▸ Exercise details: Below are some records. Return exactly the lines from the one with "## Mutant 1" to the one with "L46 adds a contact", and nothing else.

▸ Records for this task:
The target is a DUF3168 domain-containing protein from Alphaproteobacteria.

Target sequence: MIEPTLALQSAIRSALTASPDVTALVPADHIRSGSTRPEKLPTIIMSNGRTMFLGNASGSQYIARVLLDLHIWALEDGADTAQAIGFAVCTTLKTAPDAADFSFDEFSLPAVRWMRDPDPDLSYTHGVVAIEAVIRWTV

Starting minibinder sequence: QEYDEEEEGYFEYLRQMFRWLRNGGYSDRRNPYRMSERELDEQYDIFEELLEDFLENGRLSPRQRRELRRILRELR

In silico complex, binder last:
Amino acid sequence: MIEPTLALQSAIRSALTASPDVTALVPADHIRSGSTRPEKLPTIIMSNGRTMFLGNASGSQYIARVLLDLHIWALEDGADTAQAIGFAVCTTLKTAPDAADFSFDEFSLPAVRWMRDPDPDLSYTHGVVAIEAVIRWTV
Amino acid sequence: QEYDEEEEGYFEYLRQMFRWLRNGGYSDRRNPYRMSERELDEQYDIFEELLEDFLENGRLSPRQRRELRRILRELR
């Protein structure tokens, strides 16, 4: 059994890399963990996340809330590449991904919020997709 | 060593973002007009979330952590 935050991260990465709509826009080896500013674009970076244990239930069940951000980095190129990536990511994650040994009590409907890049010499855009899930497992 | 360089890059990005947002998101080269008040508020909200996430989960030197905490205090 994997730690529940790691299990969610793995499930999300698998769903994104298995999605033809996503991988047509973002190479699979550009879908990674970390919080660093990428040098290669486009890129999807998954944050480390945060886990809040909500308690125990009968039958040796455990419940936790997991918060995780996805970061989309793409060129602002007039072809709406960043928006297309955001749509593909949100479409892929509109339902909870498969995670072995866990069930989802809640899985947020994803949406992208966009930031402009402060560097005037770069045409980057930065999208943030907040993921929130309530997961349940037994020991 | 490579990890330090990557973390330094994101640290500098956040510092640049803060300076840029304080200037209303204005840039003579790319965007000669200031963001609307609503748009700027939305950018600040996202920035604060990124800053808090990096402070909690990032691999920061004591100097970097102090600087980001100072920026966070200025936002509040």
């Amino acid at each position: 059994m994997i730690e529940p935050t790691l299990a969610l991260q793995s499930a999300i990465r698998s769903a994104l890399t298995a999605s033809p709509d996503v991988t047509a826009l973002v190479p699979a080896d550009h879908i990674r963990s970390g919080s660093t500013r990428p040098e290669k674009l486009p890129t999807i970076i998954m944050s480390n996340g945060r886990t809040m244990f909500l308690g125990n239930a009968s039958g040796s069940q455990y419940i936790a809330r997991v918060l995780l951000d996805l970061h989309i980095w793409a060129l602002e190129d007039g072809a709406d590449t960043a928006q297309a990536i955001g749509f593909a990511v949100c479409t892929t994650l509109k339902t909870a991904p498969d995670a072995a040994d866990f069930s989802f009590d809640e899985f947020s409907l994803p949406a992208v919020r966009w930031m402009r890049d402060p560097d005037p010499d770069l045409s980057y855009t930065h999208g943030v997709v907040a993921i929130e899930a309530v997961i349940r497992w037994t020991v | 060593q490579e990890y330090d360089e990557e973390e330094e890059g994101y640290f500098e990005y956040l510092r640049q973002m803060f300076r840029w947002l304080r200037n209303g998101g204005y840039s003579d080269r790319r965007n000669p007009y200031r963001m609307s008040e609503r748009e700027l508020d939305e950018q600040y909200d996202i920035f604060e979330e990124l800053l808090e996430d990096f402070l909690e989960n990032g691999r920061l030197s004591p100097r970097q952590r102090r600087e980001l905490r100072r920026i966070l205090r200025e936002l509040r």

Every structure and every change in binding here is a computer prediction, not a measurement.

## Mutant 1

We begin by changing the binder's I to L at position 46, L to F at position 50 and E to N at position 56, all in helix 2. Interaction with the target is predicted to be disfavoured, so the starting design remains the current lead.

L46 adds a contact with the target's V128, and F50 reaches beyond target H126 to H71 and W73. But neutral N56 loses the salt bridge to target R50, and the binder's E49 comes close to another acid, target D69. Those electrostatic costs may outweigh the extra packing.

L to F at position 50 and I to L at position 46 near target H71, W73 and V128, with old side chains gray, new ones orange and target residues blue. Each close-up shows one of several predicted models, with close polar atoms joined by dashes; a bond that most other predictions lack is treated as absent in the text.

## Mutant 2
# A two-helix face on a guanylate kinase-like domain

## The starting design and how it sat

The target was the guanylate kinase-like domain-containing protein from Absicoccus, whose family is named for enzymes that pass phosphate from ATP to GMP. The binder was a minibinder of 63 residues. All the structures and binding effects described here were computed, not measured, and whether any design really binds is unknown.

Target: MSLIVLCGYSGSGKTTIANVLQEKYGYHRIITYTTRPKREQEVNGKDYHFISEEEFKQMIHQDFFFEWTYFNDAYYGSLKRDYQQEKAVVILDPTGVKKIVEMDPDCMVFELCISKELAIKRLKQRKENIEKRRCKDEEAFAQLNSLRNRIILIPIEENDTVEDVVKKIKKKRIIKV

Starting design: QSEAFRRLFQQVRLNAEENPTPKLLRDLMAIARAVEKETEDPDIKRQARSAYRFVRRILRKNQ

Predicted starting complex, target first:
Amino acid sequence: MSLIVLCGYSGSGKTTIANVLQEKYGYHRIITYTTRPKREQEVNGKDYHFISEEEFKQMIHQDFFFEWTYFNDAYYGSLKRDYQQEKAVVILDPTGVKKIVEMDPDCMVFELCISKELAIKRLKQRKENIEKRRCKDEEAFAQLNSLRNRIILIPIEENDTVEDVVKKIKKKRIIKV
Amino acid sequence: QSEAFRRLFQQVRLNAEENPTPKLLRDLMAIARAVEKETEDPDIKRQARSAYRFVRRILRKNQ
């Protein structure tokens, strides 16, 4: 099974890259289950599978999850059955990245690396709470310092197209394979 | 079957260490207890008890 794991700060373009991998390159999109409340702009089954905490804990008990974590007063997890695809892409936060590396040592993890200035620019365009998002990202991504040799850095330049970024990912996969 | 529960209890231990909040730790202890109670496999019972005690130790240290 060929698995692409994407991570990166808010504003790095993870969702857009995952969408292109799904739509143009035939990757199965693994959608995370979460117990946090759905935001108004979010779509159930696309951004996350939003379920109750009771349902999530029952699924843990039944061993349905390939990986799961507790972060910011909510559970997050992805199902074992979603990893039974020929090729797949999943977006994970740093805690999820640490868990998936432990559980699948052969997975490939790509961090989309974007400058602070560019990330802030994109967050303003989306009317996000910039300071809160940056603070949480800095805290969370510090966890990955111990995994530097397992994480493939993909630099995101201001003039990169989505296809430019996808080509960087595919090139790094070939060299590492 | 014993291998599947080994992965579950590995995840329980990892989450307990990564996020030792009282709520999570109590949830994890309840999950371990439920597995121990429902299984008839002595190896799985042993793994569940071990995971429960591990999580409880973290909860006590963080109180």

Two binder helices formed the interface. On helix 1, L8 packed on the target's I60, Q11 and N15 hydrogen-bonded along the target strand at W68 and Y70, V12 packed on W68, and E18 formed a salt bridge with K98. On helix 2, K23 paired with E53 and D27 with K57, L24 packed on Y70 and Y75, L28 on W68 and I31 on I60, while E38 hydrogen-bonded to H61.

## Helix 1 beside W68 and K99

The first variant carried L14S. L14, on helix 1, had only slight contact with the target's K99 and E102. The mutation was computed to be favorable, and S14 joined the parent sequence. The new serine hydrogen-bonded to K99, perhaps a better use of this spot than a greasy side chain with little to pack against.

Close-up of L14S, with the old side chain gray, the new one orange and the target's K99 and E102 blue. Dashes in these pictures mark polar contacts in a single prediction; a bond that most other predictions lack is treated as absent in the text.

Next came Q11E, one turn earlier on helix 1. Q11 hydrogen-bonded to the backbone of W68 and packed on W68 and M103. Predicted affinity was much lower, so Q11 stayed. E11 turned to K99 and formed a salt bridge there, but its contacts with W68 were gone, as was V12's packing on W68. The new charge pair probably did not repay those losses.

▸ Response box:
## Mutant 1

We begin by changing the binder's I to L at position 46, L to F at position 50 and E to N at position 56, all in helix 2. Interaction with the target is predicted to be disfavoured, so the starting design remains the current lead.

L46 adds a contact with the target's V128, and F50 reaches beyond target H126 to H71 and W73. But neutral N56 loses the salt bridge to target R50, and the binder's E49 comes close to another acid, target D69. Those electrostatic costs may outweigh the extra packing.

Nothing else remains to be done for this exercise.